Furthermore, a lifter must realize after being hurt, followed by several months of low intensity activity, that their 1RM is not what it once was. The safest bet is to return to the weights at the end of the repair phase but follow a linear progression of slowly increasing the weights by 5 or 10 lbs. a week for as long as possible.
Closed chain, compound movements can now be gradually incorporated into the program. More explosive movements can also be employed; a good goal is to have the injured area be at least 90% as strong as the non-injured area before including high speed power movements in the program. If any proprioception was lost during the injury, that type of work should be included as well.
The lifter can and should continue to work on other areas of the body and other components of fitness. I wrote an article that works well in the beginning or middle phases of the remodeling phase.
Getting injured sucks the big one, but all is not lost. Once the injury has been properly diagnosed and treated, sit down with your doctor and set a realistic time line for when you think you will be better.
Then, be conservative. Work slowly toward that timeline and be patient, as most big injuries take at least six months to return to near normal. Do some research and find out what other people are going through. You're not alone and others have likely suffered far worse than what you're going through.
You could even use this time as a gift, although it won't feel like a gift when you're mired in the middle of it. See it as a chance to return to the basics, like mastering your form on the big exercises you can safely perform. Read more, work on your weak points, and build all the components of fitness.

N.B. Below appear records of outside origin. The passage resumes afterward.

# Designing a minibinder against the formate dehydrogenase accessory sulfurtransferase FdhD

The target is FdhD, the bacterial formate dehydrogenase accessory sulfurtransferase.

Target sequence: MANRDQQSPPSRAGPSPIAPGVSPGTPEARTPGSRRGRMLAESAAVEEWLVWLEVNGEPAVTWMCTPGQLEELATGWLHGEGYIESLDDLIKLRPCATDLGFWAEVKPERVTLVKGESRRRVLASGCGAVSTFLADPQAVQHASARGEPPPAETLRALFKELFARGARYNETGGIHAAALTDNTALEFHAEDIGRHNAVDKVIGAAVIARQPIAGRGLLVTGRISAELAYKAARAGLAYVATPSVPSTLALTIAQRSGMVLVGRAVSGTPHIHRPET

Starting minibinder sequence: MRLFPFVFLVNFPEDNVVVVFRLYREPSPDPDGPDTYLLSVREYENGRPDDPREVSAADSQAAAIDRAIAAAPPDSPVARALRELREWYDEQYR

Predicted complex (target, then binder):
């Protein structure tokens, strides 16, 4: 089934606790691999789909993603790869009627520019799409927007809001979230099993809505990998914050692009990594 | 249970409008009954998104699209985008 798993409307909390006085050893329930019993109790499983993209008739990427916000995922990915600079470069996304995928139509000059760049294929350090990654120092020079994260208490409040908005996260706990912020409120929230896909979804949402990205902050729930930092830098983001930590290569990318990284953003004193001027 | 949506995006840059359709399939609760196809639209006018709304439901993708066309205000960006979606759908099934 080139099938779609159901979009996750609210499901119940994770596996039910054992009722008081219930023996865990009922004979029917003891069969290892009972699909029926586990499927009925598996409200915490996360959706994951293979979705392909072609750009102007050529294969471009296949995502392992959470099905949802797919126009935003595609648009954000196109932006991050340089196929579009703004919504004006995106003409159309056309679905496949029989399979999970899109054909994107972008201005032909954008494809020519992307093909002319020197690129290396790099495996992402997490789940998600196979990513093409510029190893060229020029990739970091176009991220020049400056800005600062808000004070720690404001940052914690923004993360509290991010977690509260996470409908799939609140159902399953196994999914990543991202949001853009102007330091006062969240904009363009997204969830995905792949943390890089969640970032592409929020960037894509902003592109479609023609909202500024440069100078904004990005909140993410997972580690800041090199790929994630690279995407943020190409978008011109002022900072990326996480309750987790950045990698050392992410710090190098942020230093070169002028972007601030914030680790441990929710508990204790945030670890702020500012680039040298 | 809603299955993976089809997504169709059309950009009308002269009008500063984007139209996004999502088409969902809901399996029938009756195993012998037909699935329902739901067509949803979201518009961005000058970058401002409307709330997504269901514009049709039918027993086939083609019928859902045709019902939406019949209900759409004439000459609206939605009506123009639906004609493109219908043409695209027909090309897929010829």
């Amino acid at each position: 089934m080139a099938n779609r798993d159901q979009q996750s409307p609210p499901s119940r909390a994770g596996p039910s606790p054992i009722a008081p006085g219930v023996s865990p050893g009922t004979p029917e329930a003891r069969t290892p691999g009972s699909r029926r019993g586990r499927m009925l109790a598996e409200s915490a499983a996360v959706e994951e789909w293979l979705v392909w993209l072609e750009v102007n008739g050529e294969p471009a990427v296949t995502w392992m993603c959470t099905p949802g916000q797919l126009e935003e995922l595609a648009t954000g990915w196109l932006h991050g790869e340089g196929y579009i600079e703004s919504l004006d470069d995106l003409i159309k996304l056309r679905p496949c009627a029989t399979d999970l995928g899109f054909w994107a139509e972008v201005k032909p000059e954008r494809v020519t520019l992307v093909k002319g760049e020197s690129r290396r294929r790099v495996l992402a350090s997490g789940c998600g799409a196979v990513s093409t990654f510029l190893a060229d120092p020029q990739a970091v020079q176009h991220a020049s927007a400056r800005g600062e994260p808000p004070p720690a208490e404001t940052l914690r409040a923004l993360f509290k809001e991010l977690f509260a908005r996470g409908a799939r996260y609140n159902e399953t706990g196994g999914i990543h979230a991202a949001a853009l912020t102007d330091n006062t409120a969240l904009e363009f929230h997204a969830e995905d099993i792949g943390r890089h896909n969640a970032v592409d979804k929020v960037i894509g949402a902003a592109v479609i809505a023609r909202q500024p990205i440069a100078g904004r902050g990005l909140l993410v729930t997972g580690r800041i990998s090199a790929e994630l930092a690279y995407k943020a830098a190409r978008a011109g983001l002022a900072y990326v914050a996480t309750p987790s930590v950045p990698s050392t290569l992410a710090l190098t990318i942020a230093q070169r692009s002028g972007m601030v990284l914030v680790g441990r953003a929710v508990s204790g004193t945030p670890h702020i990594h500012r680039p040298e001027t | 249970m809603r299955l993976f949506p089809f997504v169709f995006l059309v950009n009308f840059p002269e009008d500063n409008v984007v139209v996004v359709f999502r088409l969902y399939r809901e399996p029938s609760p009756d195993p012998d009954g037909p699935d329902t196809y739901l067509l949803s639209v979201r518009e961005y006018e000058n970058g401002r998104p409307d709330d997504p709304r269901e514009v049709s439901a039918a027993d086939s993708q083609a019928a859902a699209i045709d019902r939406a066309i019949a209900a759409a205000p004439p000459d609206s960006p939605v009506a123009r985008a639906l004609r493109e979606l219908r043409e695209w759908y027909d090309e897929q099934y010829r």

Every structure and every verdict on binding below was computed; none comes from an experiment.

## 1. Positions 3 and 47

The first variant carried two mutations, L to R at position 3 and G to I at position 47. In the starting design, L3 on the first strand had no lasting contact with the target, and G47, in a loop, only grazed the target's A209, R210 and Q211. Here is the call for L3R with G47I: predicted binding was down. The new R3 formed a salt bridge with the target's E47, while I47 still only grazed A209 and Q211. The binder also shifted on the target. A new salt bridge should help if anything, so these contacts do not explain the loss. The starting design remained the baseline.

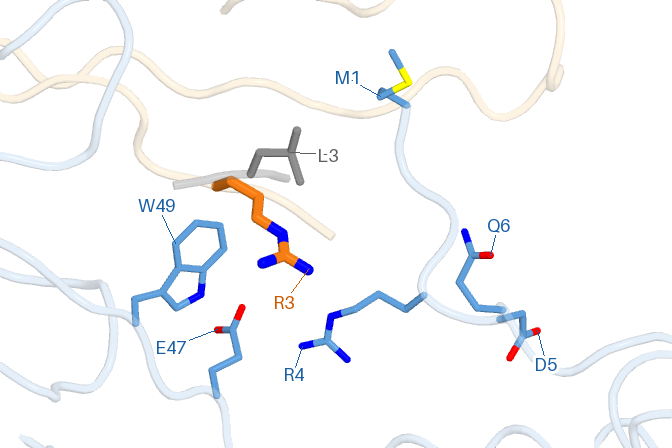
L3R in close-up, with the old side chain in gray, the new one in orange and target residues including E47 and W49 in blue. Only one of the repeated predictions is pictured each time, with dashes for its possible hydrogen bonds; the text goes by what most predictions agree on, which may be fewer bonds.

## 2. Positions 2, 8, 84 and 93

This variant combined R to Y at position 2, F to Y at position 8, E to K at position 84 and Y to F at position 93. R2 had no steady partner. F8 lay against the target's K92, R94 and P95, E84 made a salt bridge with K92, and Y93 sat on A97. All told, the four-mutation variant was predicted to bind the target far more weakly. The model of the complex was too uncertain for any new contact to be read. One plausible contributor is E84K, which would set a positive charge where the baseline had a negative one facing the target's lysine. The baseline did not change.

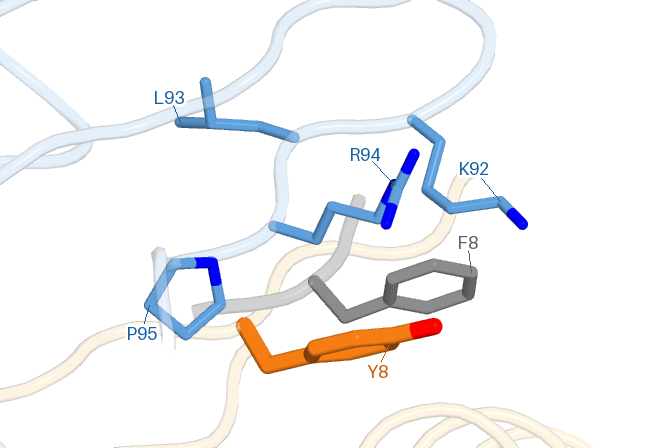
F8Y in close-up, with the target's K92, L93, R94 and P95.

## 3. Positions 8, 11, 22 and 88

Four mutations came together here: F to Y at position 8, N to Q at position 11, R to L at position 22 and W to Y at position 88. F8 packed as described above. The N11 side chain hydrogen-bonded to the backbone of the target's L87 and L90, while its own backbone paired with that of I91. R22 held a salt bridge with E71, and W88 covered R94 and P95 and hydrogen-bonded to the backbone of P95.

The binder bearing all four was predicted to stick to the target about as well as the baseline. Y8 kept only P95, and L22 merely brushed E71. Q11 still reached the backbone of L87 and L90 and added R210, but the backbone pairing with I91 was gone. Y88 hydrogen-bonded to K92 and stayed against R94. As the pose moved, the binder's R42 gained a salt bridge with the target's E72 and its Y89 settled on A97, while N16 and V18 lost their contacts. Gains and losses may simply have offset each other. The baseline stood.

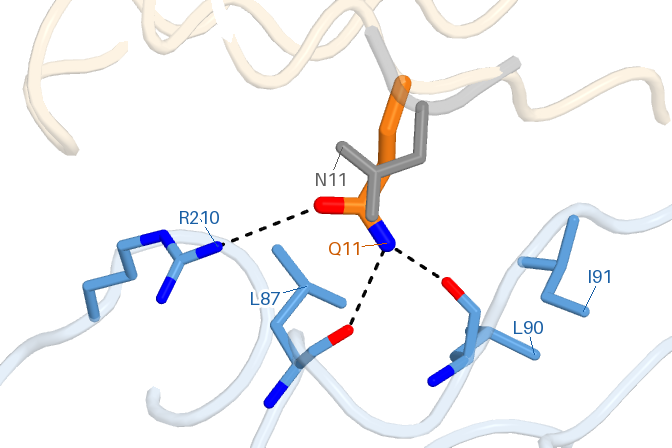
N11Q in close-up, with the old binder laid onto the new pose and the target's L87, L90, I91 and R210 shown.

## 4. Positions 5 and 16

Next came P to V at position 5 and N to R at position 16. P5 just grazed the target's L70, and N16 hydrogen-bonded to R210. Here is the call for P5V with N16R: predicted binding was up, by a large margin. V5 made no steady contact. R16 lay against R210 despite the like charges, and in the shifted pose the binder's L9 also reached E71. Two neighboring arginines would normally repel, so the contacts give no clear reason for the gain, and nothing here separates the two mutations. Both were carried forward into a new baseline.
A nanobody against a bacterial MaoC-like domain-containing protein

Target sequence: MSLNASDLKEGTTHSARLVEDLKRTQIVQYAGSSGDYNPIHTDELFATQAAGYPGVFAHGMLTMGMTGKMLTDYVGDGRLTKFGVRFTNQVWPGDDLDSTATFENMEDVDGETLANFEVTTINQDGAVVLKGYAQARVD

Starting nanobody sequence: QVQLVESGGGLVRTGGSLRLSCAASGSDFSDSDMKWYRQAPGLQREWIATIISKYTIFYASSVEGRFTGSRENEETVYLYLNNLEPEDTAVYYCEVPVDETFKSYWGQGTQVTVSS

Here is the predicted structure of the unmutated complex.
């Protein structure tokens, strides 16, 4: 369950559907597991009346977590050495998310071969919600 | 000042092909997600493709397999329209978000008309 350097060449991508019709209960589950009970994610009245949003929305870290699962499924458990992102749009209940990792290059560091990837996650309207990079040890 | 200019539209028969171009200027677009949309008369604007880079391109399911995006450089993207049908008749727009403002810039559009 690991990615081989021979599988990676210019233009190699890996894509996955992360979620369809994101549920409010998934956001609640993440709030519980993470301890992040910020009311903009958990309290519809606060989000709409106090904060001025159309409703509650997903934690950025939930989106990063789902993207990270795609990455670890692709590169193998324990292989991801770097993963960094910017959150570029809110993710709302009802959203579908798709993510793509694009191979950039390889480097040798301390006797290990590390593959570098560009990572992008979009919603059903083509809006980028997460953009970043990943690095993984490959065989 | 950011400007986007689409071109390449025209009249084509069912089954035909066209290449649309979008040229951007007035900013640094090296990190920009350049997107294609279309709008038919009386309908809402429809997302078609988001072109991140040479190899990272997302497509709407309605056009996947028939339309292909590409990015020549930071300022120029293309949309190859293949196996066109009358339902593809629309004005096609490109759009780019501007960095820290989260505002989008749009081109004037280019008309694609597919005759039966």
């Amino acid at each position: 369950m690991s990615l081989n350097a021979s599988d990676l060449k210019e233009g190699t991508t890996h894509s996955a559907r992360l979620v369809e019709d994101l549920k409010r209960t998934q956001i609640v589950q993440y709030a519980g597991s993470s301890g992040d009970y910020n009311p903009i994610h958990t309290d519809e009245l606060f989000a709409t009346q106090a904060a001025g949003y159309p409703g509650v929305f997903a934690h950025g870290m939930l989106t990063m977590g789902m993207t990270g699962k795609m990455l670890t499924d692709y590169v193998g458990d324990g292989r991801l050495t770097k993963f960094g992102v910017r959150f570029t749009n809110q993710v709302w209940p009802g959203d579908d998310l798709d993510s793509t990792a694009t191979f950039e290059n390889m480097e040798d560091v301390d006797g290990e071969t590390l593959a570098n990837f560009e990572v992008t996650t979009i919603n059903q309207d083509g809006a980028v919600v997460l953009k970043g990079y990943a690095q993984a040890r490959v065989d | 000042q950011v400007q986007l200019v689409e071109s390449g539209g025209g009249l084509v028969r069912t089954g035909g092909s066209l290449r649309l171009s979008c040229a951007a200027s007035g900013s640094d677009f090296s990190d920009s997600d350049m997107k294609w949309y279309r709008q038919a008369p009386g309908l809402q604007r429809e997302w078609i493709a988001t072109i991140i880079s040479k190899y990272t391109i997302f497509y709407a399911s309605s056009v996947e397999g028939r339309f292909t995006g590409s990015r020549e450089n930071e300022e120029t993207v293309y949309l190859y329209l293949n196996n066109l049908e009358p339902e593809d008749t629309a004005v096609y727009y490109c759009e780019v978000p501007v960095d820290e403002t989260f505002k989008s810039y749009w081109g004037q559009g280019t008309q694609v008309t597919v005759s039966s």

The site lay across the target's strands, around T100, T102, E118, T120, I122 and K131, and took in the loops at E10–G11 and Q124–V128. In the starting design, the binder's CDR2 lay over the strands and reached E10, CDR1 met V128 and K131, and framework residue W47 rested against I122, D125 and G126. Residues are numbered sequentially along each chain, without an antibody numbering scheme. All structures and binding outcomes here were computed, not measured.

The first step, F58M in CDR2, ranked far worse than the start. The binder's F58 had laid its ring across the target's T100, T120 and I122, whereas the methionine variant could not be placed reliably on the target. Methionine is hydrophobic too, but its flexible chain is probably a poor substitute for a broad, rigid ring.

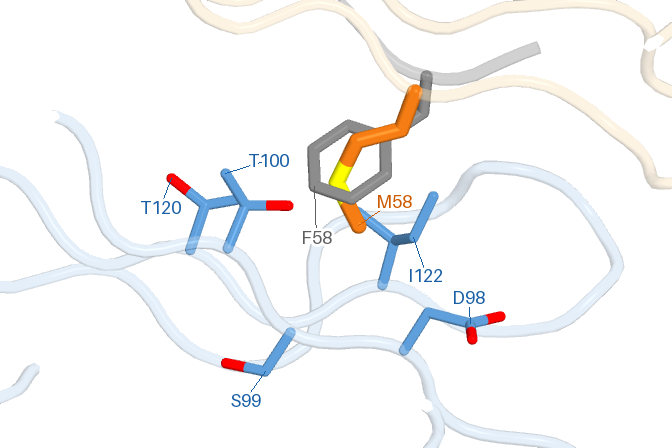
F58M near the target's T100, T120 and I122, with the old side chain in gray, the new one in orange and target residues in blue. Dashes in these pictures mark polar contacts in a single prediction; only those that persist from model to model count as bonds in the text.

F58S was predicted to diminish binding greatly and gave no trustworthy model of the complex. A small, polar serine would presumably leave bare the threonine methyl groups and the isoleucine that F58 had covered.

Maybe you won't be able to improve your bench for three months while your shoulder heals from surgery, but you can work on your core or your legs or your cardio or your balance, or whatever else you care about and/or maybe suck at.
I dislocated my shoulder my senior year of high school playing football and while it sucked to sit out my senior year, I used that time to learn more about fitness and how the body works. That was one of the first steps that led me to a career in fitness, which I'm happy to have today.
Many have gone on to achieve extremely high levels of performance after an injury – seek those people out and believe you can do it, too. YouTube, books, magazine articles, and the Internet are full of inspiring stories about the adversity that people have overcome. While it doesn't always happen, your body may just surprise you.
Bottom line is, life will be good again. Use the mental toughness and determination that lifting has developed in you and apply that to your injury. Remain positive; remember those that helped you out, and you may just come out on the other side stronger and healthier than ever before.